Caravanas estão a vir para cá. Temos que passar leis mais duras e construir o muro

Desde então, voltou várias vezes ao tema, anunciando que ia enviar as tropas para a fronteira com o México e dando ordem para que as caravanas não entrassem. "É uma desgraça. Somos o único país do mundo tão ingénuo", escreveu na última segunda-feira, voltando a acusar o México e indicando que o tema será "uma condição para a renegociação" do NAFTA. O México respondeu dizendo que tomas as suas decisões "soberanas" sobre a imigração e que a cooperação com os EUA é ditada por interesses mexicanos.

"O muro não parece assim tão grande", disse à Reuters Kimberly George, uma jovem hondurenha de 15 anos, em Tijuana. "Quero mesmo atravessar", contou. Esta semana, os migrantes foram chegando em autocarros, ficando nos abrigos a poucos minutos da fronteira. Angel Caceres fugiu das Honduras depois de o irmão e da sobrinha terem sido mortos e da sua mãe quase ter acabado da mesma forma depois de ser violada. "82 anos, ela tem 82 anos", indicou à jornalista da agência noticiosa, mostrando as fotografias no telemóvel de uma mulher idosa brutalmente agredida numa cama de hospital. Espera poder entrar nos EUA com o filho de cinco anos.

O muro não parece assim tão grande

Segundo os organizadores da caravana, o grupo Pueblos Sin Fronteras que tem prestado apoio jurídico aos migrantes pelo caminho, entre cem e 300 pessoas vão pedir asilo na fronteira - muitos, desde o início, tinham planos para ficar no México e a atenção de Trump convenceu outros a não arriscar atravessar em grupo, preferindo cruzá-la de forma individual. Os EUA aceitam os pedidos caso provem que foram vítimas de perseguição por causa da raça, nacionalidade, crença política ou outros fatores. Mas o processo pode demorar anos. "Ainda falta muito caminho", disse um dos migrantes ao The New York Times.

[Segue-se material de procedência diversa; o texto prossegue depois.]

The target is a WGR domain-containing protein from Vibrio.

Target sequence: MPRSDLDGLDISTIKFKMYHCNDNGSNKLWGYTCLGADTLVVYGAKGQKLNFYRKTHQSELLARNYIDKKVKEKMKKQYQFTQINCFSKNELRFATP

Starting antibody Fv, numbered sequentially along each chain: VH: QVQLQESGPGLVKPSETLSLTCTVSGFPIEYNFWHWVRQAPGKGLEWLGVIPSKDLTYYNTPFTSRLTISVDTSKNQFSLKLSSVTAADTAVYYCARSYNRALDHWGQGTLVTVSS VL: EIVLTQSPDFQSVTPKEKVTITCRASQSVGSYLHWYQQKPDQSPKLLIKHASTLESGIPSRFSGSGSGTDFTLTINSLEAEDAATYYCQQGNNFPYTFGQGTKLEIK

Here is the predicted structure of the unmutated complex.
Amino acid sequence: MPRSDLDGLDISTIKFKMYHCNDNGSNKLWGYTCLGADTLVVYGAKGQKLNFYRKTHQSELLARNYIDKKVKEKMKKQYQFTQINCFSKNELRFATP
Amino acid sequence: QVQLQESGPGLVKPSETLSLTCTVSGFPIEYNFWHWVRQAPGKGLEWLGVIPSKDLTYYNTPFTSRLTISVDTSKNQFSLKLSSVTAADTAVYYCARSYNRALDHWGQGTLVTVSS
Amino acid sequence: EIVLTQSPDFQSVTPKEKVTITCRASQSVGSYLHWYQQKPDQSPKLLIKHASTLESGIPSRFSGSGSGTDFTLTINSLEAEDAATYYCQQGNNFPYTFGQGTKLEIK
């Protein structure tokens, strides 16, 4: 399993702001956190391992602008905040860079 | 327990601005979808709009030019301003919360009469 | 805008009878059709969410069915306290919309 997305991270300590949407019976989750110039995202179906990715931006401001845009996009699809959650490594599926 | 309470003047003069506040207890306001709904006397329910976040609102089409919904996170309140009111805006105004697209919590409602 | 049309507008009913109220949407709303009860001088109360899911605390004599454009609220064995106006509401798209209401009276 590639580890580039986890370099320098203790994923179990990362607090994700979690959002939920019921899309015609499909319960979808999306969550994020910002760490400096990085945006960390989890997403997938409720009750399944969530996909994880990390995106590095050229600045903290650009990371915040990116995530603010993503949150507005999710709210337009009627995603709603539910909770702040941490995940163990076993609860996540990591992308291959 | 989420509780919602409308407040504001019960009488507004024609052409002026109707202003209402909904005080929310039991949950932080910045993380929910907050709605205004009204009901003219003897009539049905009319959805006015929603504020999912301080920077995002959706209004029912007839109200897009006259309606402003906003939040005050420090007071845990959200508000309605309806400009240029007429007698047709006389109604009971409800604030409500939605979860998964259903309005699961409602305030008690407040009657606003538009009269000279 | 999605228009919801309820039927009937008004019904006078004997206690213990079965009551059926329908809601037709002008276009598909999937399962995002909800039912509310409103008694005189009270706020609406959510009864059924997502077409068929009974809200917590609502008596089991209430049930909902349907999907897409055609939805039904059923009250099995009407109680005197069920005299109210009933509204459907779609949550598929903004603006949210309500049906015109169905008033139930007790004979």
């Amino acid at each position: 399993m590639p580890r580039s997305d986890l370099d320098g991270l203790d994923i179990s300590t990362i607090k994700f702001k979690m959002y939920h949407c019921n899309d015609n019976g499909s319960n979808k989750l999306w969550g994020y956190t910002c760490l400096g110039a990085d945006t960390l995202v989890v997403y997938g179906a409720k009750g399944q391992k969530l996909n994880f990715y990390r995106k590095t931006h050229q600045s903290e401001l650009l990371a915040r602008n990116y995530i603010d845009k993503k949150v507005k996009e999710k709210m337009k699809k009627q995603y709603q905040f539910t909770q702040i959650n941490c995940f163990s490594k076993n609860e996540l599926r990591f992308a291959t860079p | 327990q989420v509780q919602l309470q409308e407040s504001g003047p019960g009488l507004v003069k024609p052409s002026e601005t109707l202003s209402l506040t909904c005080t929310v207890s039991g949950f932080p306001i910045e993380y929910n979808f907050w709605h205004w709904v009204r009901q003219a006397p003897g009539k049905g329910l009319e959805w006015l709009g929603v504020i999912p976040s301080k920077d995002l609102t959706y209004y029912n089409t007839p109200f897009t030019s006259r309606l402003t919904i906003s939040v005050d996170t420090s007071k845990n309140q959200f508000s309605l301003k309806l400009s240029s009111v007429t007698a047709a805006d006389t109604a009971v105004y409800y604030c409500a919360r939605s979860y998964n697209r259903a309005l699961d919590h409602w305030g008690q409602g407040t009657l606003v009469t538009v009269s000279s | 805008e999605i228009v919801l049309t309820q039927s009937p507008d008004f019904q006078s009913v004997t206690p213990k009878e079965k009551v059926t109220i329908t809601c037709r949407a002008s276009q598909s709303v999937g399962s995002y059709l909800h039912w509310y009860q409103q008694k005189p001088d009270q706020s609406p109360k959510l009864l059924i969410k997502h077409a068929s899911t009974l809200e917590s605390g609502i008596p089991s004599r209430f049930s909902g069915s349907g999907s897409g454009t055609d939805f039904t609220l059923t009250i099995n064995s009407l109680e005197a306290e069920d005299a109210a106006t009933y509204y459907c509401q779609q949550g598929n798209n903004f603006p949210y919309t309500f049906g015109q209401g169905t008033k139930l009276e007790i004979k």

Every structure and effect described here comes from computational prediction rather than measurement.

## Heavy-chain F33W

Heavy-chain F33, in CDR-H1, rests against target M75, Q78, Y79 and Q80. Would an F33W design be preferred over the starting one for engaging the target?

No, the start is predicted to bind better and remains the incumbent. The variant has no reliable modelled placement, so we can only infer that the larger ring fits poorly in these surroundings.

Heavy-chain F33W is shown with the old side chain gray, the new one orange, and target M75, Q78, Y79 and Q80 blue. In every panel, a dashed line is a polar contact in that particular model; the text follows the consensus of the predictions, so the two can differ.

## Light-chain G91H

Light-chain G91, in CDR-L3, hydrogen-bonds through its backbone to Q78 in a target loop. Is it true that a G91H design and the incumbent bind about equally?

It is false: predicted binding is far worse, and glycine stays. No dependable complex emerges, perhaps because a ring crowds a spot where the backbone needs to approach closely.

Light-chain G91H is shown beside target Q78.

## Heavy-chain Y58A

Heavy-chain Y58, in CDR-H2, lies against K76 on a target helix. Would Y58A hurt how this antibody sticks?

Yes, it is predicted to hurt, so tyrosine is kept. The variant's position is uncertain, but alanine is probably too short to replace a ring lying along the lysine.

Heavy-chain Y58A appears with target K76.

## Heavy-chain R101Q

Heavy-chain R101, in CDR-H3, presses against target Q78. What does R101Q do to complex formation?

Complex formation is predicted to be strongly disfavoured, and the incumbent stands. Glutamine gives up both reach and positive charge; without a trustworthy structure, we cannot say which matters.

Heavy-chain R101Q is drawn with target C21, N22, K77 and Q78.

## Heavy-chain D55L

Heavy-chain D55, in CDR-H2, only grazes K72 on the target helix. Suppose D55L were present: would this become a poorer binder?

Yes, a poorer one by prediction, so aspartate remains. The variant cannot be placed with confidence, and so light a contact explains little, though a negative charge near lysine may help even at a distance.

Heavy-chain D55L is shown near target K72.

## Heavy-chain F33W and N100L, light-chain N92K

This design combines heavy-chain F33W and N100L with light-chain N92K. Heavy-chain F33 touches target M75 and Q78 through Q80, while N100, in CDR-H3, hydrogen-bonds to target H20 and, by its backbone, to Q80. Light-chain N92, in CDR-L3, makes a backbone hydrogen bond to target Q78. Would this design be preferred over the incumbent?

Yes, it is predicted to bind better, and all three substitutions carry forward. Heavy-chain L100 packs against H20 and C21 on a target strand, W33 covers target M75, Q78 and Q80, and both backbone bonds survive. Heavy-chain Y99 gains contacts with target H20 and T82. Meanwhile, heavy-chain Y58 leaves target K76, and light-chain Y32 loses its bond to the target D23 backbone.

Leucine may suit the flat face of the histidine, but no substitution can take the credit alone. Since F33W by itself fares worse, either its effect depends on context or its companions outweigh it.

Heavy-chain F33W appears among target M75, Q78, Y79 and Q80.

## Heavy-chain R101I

Mas a secretária da Segurança Interna, Kirstjen Nielsen, deixou claro que qualquer pessoa que tente entrar nos EUA apoiando-se em declarações falsas será acusada de crime. "Os indivíduos da caravana que procuram asilo ou outras reivindicações semelhantes devem procurar proteção no primeiro país seguro que encontram, incluindo o México", indicou num comunicado que emitiu, avisando também que quem os auxilia também pode ser alvo de processos. "Os contrabandistas, traficantes e criminosos percebem as nossas lacunas legais melhor que o Congresso e são eficazes a explorá-los", acrescentou.